Осажденные возвеселились, и не без причины, — им с легкостью удалось отразить натиск неотразимого Цвета Правоверных, и в их боевом кличе даже появились ноты радости. Примерно в то же время некто соскочил со взмыленного коня, вскарабкался по неудобным ступеням на палубу галеры и передал императору донесение:
— Ваше величество, Иоганн Грант, наемник Минотль, Каристос, Лангаско и итальянец Джеромо все полегли. Влахерн в руках у турок, они двигаются в этом направлении. Орды на улицах. Я сам их видел, слышал треск дверей и крики женщин.
Константин трижды осенил себя крестом и склонил голову.
Джустиниани мертвенно побледнел и вскричал:
— Нам конец — конец! Все потеряно!
Голос его охрип, однако его все-таки услышали. Пыл ослабел и угас. Отважно сражавшиеся бойцы опустили руки и подхватили крик:
— Все потеряно! Враг прорвался, прорвался!
Нет сомнений, что мысли графа Корти устремились к прекрасной женщине, дожидавшейся его в часовне, однако он не потерял трезвости мысли.
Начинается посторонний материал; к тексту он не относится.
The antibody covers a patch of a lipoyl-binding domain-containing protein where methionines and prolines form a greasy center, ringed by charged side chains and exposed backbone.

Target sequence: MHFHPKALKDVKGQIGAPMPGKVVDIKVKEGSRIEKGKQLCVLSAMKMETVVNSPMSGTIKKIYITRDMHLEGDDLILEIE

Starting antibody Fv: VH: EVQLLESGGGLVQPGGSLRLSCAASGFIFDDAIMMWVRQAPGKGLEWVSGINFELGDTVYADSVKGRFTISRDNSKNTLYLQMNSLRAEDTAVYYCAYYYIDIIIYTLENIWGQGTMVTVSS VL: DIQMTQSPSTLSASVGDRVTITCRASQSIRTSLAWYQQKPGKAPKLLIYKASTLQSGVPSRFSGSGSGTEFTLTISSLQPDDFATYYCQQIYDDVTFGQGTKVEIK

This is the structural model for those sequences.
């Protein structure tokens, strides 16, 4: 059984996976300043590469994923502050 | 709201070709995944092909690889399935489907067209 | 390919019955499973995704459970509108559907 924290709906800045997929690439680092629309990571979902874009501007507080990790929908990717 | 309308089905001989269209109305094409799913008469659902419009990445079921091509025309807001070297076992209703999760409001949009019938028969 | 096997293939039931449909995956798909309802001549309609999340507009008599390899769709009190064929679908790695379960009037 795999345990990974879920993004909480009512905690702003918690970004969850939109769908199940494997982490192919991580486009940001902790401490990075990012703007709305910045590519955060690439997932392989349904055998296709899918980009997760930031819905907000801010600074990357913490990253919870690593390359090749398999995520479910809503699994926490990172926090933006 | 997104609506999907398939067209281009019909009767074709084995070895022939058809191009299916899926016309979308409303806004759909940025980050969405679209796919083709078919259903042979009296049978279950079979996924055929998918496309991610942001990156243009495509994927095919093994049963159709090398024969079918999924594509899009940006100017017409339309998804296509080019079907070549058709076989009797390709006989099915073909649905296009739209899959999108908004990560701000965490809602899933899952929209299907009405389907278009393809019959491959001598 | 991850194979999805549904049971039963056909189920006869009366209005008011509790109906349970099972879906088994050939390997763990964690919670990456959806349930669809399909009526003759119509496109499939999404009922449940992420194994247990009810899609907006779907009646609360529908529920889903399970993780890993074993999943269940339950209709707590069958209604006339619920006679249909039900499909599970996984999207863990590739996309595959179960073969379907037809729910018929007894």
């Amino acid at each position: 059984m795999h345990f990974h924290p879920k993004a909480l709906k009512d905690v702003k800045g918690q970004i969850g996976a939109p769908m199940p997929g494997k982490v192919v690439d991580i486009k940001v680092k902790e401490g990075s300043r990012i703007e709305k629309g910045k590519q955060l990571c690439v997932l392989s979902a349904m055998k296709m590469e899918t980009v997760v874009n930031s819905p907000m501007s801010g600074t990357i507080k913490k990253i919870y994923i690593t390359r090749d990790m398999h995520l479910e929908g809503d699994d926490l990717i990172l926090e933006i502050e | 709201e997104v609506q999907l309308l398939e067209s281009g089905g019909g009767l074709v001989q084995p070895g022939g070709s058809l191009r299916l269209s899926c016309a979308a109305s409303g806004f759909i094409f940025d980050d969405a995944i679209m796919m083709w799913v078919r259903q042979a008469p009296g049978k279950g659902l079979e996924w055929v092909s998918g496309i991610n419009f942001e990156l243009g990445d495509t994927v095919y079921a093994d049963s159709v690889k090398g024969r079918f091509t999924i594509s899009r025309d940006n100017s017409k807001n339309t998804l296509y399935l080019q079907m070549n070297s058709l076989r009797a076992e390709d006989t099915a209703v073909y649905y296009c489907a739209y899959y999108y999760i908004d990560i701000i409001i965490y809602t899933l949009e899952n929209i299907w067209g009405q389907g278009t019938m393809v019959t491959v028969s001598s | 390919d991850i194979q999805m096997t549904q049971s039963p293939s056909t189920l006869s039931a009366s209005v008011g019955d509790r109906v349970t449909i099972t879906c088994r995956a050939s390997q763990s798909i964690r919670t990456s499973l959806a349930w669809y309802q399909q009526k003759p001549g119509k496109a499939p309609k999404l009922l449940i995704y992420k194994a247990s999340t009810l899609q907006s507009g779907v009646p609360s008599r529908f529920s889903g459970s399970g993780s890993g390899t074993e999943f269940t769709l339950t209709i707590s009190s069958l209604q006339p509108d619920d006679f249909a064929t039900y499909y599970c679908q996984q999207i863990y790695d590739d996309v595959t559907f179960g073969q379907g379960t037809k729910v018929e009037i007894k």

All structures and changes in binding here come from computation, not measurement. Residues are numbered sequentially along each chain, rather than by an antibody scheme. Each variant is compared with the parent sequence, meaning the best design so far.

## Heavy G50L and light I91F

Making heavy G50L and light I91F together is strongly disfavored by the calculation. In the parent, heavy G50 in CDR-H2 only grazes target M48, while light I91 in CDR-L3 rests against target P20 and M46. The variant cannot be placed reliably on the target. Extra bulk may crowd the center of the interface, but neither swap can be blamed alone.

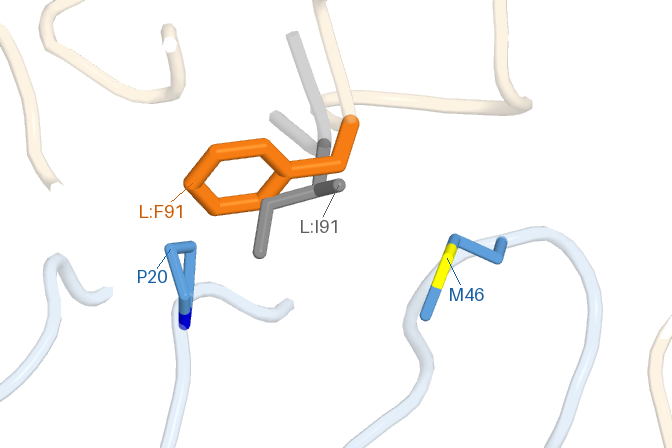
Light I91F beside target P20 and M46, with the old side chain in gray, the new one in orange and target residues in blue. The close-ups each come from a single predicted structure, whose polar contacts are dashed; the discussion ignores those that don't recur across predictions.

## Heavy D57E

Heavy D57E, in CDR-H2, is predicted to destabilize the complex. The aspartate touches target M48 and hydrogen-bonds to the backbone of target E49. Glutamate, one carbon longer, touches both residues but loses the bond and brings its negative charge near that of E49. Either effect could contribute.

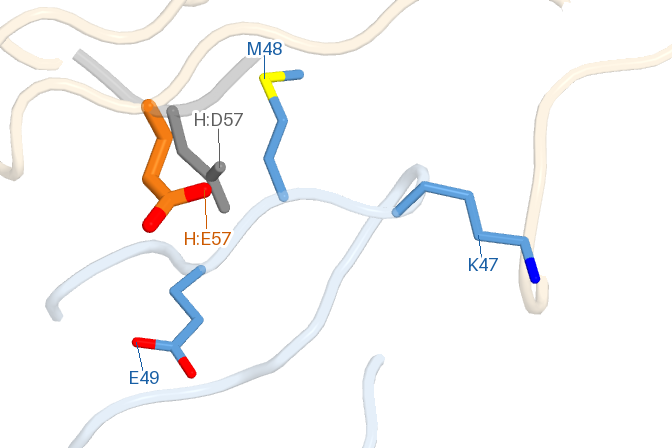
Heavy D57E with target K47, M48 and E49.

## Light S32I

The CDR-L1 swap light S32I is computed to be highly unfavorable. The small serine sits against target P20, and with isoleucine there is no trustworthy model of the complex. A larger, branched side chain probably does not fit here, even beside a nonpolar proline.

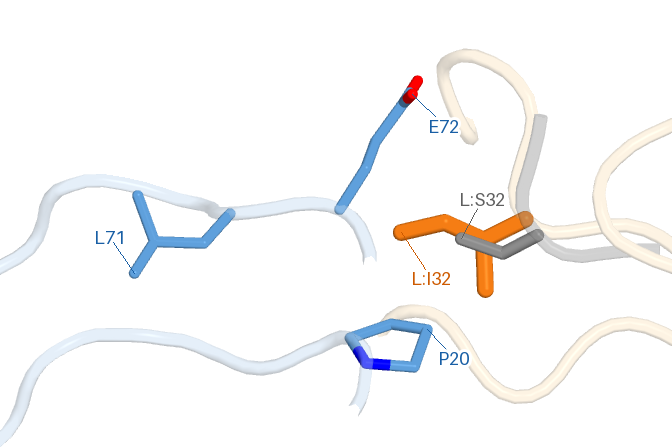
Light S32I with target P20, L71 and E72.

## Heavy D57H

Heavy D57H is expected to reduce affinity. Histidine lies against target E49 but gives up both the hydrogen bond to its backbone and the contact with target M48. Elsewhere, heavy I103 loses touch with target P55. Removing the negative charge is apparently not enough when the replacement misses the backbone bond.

— Ваше величество, — произнес он, — мои берберы ждут в резерве. Я возьму их и задержу турок, пока вы не соберете подкрепление со стен. Или… — он заколебался, — или я обеспечу вам проход к кораблям. Еще не поздно.
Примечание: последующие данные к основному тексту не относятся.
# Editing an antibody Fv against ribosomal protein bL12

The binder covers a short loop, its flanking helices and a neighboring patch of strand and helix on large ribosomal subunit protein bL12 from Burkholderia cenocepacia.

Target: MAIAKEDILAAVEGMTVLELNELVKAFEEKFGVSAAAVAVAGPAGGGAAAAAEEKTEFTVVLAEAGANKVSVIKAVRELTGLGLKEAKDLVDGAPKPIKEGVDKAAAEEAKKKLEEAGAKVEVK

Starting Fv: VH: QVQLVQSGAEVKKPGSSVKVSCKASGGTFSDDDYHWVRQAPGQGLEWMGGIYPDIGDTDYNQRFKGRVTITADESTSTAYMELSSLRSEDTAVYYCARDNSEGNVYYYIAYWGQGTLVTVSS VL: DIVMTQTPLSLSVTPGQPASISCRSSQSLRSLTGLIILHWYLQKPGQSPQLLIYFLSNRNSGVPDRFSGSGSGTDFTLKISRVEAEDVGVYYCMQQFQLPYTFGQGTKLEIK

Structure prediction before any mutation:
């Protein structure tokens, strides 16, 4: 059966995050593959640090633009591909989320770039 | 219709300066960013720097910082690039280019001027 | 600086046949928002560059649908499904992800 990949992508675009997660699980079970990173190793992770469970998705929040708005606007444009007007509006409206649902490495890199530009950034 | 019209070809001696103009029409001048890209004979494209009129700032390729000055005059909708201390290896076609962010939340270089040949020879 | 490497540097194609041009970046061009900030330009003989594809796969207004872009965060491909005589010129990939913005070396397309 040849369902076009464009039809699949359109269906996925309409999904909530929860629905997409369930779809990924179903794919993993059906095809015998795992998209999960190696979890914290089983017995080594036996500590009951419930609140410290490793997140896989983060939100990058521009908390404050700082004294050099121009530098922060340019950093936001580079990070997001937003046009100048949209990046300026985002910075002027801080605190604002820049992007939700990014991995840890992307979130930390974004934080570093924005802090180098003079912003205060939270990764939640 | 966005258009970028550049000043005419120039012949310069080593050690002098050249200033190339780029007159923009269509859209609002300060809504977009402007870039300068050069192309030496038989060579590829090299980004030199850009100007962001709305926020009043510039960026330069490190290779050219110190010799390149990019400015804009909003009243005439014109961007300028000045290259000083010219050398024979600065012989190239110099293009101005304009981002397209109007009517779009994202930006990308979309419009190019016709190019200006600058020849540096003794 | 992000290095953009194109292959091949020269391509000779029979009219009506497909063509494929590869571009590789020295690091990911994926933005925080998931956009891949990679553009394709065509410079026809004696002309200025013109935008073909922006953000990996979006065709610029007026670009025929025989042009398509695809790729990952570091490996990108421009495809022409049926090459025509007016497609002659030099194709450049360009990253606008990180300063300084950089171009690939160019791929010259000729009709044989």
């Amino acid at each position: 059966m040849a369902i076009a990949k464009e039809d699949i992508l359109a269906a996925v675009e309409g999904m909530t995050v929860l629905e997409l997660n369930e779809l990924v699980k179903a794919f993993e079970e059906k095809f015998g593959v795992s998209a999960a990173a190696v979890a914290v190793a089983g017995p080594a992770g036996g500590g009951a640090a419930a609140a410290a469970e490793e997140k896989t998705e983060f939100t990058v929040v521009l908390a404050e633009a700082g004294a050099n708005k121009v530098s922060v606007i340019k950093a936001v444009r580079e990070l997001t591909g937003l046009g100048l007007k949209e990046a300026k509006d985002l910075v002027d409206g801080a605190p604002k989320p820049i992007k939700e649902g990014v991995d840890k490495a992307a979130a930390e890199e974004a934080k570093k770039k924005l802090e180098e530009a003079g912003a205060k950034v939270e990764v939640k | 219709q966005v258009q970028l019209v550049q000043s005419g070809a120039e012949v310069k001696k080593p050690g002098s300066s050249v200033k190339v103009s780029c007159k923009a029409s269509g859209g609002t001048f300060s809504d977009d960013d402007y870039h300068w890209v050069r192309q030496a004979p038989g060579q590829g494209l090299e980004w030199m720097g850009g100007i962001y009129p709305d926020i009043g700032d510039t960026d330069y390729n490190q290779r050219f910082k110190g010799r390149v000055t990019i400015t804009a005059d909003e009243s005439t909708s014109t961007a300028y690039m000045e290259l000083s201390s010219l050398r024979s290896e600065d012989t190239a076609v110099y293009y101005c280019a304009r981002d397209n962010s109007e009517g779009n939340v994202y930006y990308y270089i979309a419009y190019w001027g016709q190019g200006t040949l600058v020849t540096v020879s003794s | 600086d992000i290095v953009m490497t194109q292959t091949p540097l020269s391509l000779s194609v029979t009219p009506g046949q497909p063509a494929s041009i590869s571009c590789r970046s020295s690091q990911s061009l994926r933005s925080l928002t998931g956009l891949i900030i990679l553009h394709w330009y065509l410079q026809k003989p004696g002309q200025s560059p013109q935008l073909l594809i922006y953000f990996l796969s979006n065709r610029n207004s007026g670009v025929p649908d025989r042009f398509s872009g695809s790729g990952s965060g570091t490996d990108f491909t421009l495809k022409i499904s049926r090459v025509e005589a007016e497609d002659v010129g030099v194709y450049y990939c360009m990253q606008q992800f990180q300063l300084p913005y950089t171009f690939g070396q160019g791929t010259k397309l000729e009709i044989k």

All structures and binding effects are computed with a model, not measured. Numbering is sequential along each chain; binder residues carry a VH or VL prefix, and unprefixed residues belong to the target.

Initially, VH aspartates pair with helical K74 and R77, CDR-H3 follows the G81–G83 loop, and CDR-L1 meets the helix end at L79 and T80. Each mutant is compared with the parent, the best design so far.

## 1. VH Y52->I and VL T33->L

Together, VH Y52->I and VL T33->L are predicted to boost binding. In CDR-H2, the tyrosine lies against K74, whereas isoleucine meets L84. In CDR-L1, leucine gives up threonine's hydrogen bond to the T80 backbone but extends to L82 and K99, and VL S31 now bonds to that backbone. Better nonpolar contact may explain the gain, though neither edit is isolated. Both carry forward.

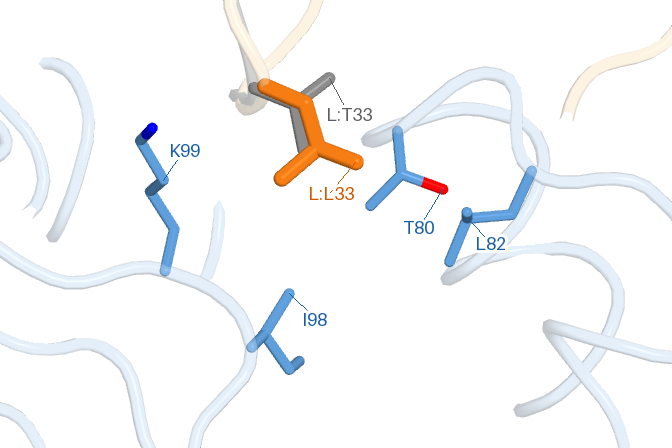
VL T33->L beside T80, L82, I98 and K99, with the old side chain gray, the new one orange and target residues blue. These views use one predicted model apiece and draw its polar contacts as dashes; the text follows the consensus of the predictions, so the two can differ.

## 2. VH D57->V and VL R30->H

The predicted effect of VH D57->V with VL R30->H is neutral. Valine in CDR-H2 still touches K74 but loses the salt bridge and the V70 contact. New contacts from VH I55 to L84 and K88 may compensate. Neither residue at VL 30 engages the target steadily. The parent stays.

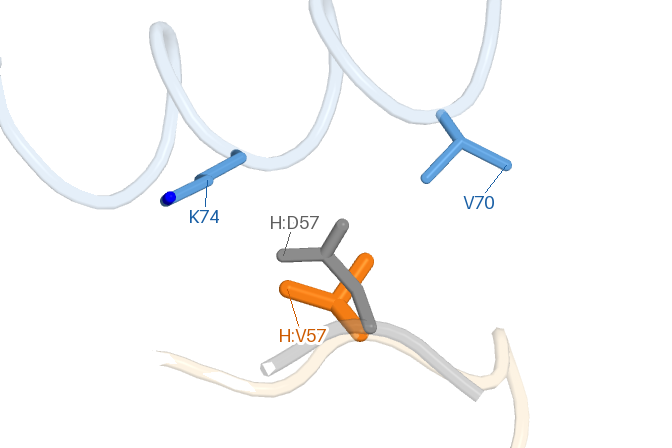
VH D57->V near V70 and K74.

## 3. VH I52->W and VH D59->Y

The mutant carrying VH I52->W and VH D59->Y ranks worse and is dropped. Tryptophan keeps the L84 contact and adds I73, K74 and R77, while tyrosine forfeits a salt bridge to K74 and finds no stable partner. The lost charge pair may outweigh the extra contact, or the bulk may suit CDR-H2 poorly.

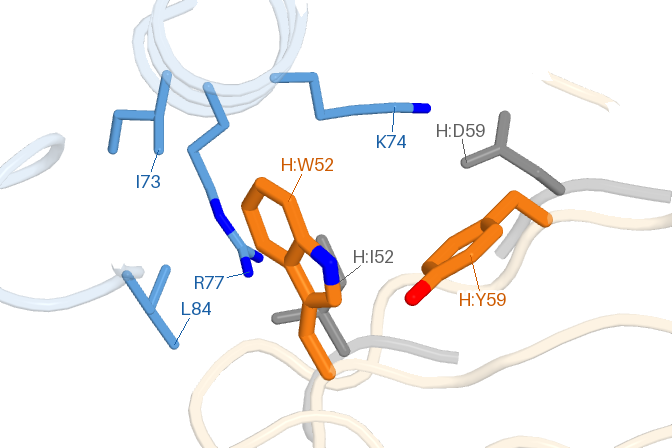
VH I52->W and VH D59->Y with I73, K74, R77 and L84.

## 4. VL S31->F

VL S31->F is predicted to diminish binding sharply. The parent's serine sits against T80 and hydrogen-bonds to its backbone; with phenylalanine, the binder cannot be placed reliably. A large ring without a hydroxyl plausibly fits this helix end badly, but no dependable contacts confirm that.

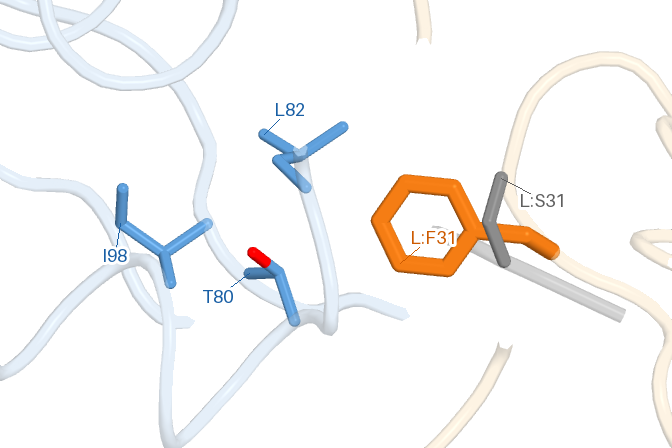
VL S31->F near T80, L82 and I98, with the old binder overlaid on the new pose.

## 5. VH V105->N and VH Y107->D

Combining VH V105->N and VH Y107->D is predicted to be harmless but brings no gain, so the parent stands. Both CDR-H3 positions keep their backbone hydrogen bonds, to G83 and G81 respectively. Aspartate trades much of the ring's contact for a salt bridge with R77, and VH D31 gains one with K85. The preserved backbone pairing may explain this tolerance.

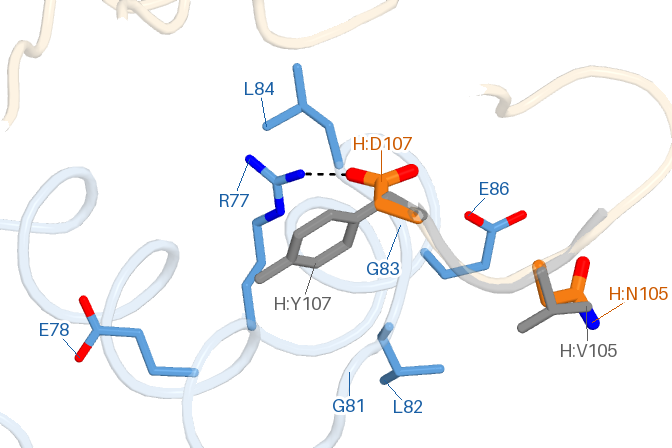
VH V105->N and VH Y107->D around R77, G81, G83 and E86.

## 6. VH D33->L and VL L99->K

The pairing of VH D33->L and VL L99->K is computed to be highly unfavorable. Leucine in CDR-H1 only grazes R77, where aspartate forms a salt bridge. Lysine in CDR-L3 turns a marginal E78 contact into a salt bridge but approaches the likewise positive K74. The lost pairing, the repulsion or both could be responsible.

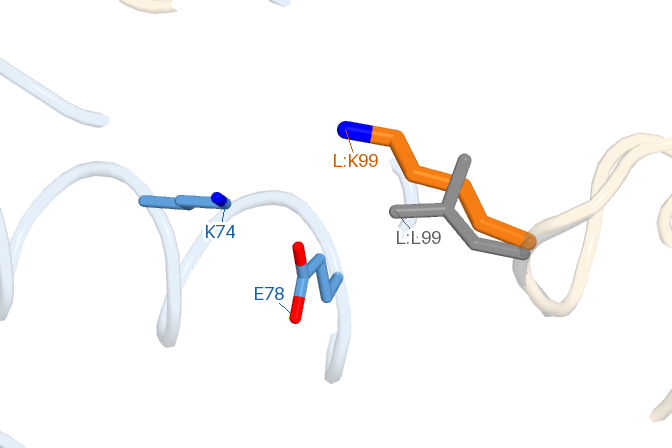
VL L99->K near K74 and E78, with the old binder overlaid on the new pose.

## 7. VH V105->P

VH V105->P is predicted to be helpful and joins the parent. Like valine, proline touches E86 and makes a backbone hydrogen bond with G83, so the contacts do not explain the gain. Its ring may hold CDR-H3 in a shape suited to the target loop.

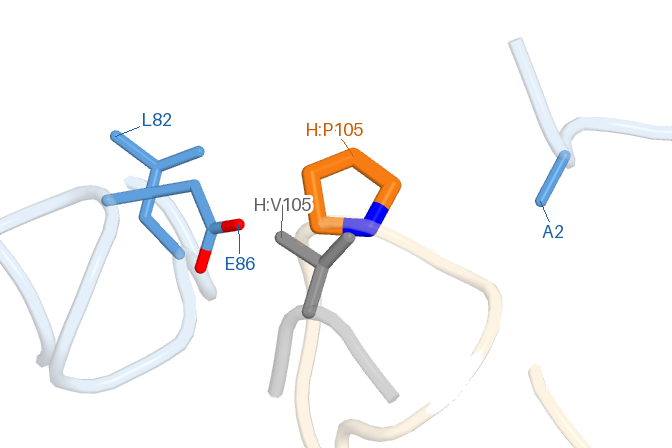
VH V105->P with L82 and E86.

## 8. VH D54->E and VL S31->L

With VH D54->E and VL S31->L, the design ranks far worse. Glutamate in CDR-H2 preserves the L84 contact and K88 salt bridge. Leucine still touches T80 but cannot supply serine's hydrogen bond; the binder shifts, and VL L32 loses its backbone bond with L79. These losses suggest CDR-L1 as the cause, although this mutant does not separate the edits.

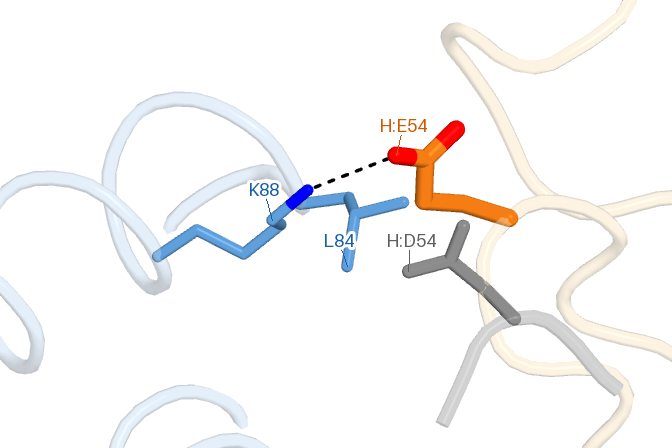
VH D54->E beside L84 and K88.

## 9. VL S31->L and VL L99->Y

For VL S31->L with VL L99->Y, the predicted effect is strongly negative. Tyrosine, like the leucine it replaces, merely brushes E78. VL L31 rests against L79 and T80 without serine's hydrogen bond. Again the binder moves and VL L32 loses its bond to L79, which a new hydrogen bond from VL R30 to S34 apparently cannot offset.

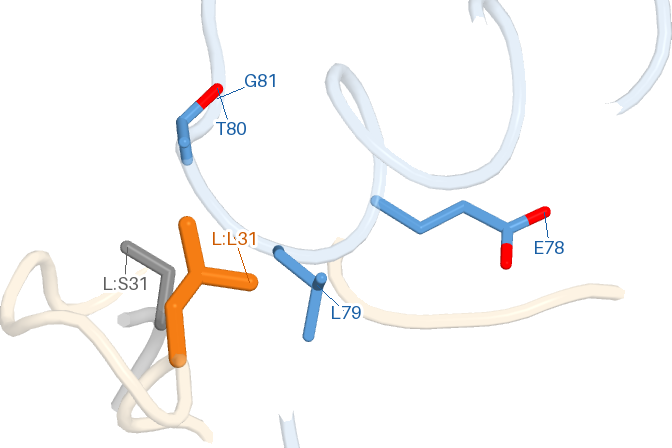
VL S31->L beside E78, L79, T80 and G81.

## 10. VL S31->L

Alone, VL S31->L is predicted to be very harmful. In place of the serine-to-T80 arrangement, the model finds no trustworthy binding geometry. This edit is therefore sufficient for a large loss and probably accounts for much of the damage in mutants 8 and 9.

Да, время устроить побег императора еще оставалось. Берберы держали коней для него и Корти. Ему только и нужно было, что вскочить в седло и умчаться прочь. Да, искушение было велико. Желание жить неистребимо, особенно в том, кому не в чем себя упрекнуть. Император поднял голову и обратился к Джустиниани:
— Капитан, моя стража останется здесь. Чтобы удержать галеру, нужно поддерживать огонь во рву. А мы с вами выйдем врагу навстречу… — После этого он обратился к Корти: — Садитесь верхом, граф, привезите сюда Теофила Палеолога. Он на стенах между этими воротами и Селимбрией… Благородные христиане, — обратился он к окружившим его бойцам, — еще не все потеряно. Еще нет донесения от Бокьярди, который удерживает Адрианопольские ворота. Бежать от врага, не увидев его, постыдно. Нас еще многие сотни. Спустимся, построимся. Бог не попустит…
Тут Джустиниани громко вскрикнул и уронил топор. Стрела пронзила его металлическую перчатку, повредив кисть. Боль, судя по всему, была нестерпимой, он подался вперед, собираясь спрыгнуть с палубы. Константин воззвал к нему:
— Капитан, капитан!
— Позвольте, ваше величество, пойти перевязать рану.
— Куда, капитан?
— На мой корабль.
Император вскинул забрало — щеки его залились краской, а в сердце негодование боролось с недоумением.
— Нет, капитан, рана не может быть столь серьезна. И потом — как вы доберетесь до кораблей?
Джустиниани выглянул через борт галеры. Путь от ворот лежал между домами, примыкавшими к башням. В здание по правой стороне попало ядро одной из самых больших пушек Магомета, оставив рваный пролом. Туда капитан и указывал:
— Бог открыл этот путь, чтобы через него вошли турки. А я через него выйду.
Более он не задержался — спустился по ступеням и стремительно, едва ли не бегом скрылся в проеме.